According to the study, published in a recent edition of the British Journal of Nutrition, a compound in the cruciferous plant could work to turn off signals in the cells that are used to facilitate cancer growth, thereby starving cancer cells to death.
When a tumor outgrows its own blood supply, it sends signals to surrounding tissues to deliver more oxygen and nutrients. Its these signals that phenylethyl isothiocyanate—the watercress compound—may actually shut off.
For the research, a small group of breast cancer survivors ate a bowl of watercress and then had their blood tested for a period of 24 hours following. The participants had a significant level of phenylethyl isothiocyanate in their blood following the meal and the signaling function was “measurably affected.”
According to the study’s abstract:
“Although further investigations with larger numbers of participants are required to confirm these findings, this pilot study suggests that flow cytometry may be a suitable approach to measure changes in 4E-BP1 phosphorylation following the ingestion of watercress, and that dietary intake of watercress may be sufficient to modulate this potential anti-cancer pathway.”

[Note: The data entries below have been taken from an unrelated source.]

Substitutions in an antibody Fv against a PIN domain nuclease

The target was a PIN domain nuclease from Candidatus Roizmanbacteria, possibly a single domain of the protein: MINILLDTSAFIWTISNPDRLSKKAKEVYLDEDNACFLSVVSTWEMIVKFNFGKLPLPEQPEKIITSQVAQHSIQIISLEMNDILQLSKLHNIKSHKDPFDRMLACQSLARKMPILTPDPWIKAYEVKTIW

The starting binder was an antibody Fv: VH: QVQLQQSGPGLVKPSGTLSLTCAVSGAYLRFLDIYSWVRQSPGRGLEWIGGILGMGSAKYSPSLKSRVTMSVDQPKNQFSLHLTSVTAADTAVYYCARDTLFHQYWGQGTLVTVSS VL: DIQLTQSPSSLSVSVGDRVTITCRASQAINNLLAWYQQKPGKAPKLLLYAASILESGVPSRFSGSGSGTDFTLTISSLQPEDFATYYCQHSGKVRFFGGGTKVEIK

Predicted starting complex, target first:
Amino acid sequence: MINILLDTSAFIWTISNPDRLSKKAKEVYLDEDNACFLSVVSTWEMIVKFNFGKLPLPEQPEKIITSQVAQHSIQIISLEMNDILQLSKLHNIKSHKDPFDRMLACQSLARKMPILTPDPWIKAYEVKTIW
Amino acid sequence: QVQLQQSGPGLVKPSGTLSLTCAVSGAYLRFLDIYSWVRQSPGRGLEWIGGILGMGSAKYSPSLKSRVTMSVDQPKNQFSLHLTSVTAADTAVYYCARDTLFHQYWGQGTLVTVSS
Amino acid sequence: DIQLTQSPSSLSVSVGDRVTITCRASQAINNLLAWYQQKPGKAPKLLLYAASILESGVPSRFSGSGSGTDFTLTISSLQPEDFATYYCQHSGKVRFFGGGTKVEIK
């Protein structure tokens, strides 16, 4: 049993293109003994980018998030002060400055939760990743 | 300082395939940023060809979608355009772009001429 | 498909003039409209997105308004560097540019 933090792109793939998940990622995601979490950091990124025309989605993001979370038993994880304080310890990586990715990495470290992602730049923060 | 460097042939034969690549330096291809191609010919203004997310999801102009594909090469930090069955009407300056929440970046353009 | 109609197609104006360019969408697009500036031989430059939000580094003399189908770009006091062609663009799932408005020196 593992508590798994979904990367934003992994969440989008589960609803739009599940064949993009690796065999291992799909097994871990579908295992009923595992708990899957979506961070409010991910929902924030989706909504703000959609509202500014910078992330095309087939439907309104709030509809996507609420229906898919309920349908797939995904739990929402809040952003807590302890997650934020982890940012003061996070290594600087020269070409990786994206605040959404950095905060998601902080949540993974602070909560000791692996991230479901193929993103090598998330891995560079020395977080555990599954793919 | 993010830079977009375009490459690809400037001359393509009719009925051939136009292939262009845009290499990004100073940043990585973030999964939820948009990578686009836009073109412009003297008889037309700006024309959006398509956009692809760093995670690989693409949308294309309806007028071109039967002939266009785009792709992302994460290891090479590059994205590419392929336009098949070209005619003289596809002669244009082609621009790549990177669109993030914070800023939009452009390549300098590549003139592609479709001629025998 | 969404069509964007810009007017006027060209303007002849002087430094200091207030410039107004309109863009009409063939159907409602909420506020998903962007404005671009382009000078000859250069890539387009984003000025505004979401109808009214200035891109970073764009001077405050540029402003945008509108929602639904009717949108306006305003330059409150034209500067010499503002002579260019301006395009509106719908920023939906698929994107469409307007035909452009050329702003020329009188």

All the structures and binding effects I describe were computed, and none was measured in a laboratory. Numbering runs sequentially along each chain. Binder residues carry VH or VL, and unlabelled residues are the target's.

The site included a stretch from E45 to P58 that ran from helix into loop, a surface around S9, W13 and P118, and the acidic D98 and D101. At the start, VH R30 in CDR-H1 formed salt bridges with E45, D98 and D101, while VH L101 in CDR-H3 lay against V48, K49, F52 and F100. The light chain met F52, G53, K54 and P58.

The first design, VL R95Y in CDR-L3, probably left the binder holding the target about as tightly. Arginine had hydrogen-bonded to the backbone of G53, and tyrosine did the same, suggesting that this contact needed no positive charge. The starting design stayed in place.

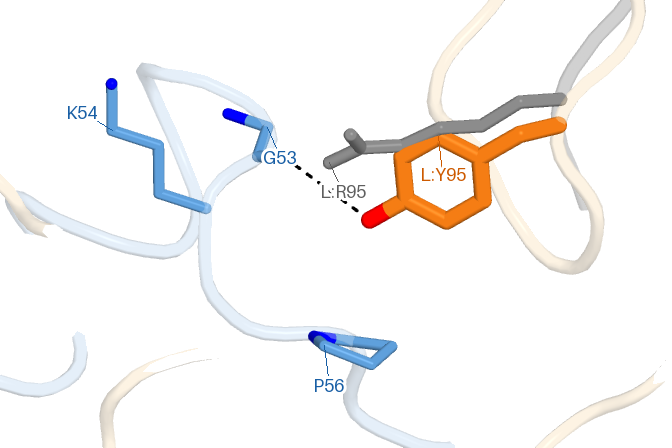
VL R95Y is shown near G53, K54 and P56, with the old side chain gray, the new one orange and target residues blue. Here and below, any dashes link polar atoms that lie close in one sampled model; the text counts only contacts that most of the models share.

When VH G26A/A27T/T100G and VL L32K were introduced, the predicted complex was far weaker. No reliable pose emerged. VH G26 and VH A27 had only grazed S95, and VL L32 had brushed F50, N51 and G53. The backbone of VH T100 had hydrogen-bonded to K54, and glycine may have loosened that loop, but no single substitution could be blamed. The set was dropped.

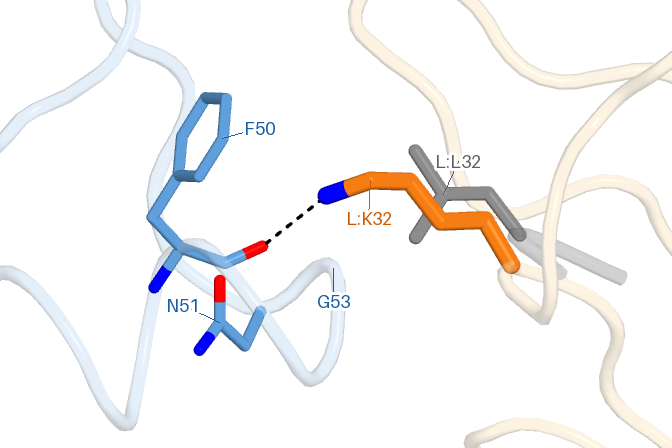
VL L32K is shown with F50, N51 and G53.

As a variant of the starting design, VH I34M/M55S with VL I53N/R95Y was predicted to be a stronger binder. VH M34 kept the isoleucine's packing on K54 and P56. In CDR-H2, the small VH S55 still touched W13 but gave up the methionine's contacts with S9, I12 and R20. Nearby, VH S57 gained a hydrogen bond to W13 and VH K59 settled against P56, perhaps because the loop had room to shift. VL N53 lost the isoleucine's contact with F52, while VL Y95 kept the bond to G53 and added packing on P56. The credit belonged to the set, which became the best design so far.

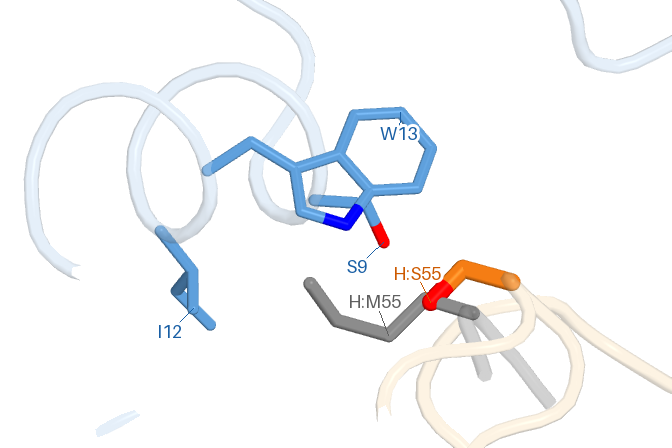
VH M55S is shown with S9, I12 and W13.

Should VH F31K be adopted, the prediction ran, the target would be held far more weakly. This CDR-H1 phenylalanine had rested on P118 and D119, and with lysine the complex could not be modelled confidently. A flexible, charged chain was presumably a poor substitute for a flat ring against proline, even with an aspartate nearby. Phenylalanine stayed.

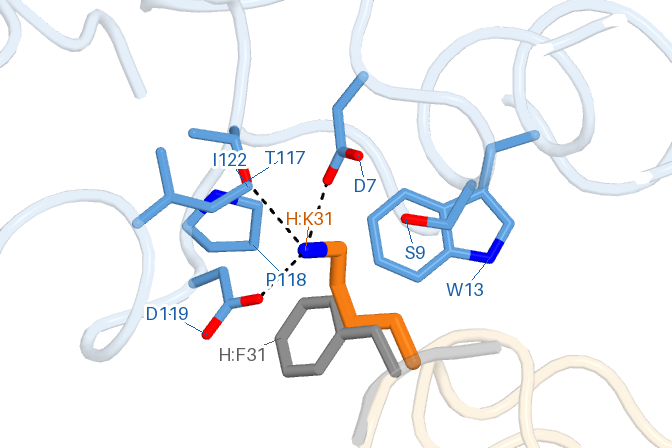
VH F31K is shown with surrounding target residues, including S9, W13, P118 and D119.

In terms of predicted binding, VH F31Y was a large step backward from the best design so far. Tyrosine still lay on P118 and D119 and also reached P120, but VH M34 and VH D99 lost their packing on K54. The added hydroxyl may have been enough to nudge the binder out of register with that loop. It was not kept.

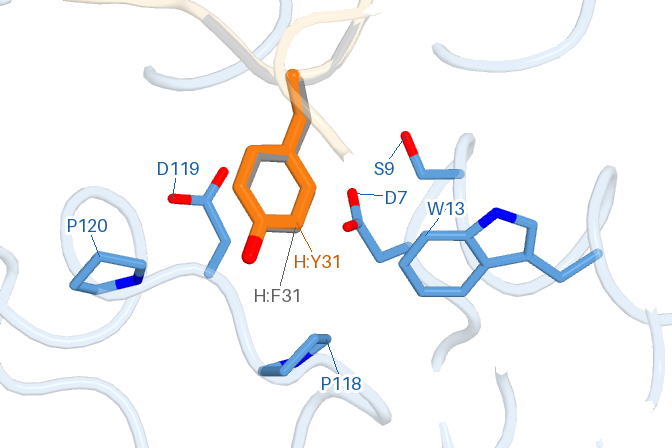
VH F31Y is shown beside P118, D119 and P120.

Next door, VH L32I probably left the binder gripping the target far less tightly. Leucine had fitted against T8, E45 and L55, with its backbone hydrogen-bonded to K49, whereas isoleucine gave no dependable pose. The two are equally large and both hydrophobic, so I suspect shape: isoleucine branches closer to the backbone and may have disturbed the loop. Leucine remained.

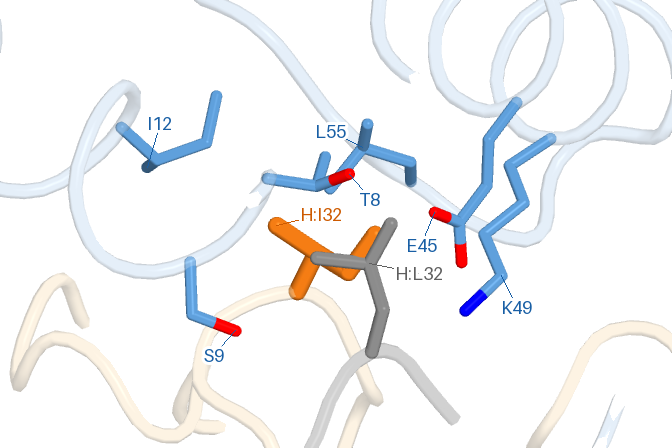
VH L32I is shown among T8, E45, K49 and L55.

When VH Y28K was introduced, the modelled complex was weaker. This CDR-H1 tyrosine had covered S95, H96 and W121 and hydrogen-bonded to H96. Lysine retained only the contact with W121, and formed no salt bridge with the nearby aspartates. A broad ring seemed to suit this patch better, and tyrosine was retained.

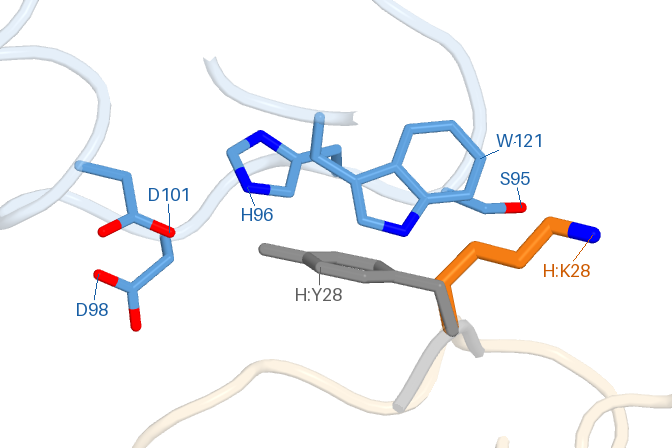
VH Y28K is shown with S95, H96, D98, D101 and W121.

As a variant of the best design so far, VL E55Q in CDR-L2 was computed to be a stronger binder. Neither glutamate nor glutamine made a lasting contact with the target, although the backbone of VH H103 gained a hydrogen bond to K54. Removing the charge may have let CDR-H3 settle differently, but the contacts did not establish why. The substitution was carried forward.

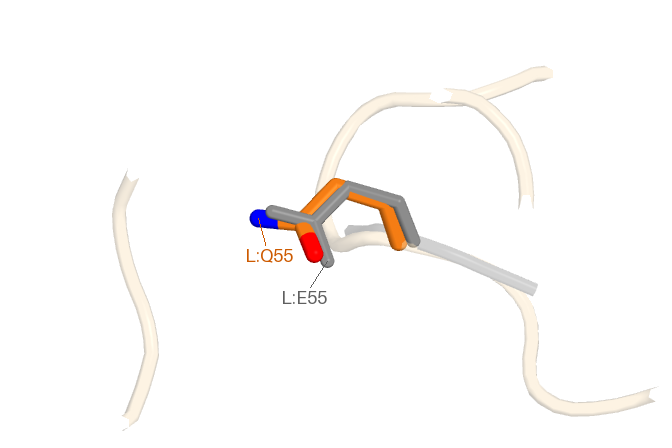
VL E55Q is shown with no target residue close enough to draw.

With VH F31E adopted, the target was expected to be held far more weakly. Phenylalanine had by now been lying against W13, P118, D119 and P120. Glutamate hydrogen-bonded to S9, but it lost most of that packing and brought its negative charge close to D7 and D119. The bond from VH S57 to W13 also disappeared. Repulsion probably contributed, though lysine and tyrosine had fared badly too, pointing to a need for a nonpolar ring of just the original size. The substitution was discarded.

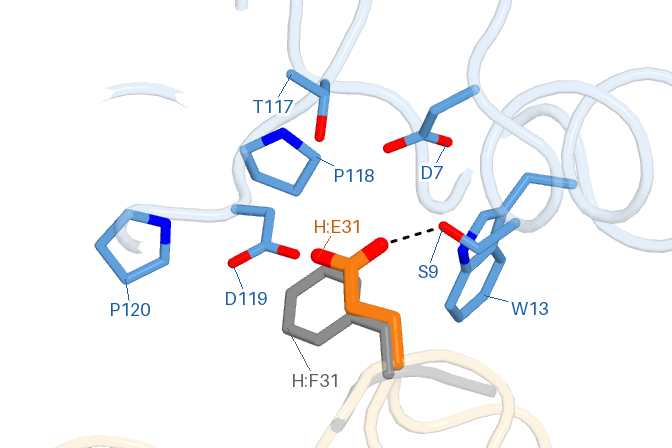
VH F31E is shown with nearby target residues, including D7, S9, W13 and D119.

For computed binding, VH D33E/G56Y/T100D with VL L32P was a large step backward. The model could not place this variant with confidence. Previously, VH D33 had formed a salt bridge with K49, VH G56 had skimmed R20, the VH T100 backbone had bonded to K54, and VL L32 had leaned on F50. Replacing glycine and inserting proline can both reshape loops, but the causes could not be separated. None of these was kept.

The research is promising, and when paired with research on the benefits of other cruciferous vegetables, we may have identified the family of vegetables that can successfully combat cancer.
Broccoli, related to watercress and a nutrition powerhouse in its own right, contains several compounds that may be effective in fighting cancer. One of the well-researched compounds, sulforaphane, has been found to not only suppress the growth of tumors, but also stop the spread and even the onset of cancer. Indole-3-carbinol, another broccoli compound, has been found to destroy cancer-related molecule known as Cdc25A and to reduce tumor size substantially.
Cruciferous vegetables have many health benefits and are easy to come by. While more research may be needed to determine how they are able to fight cancer, there’s no reason we can’t start reaping the benefits now.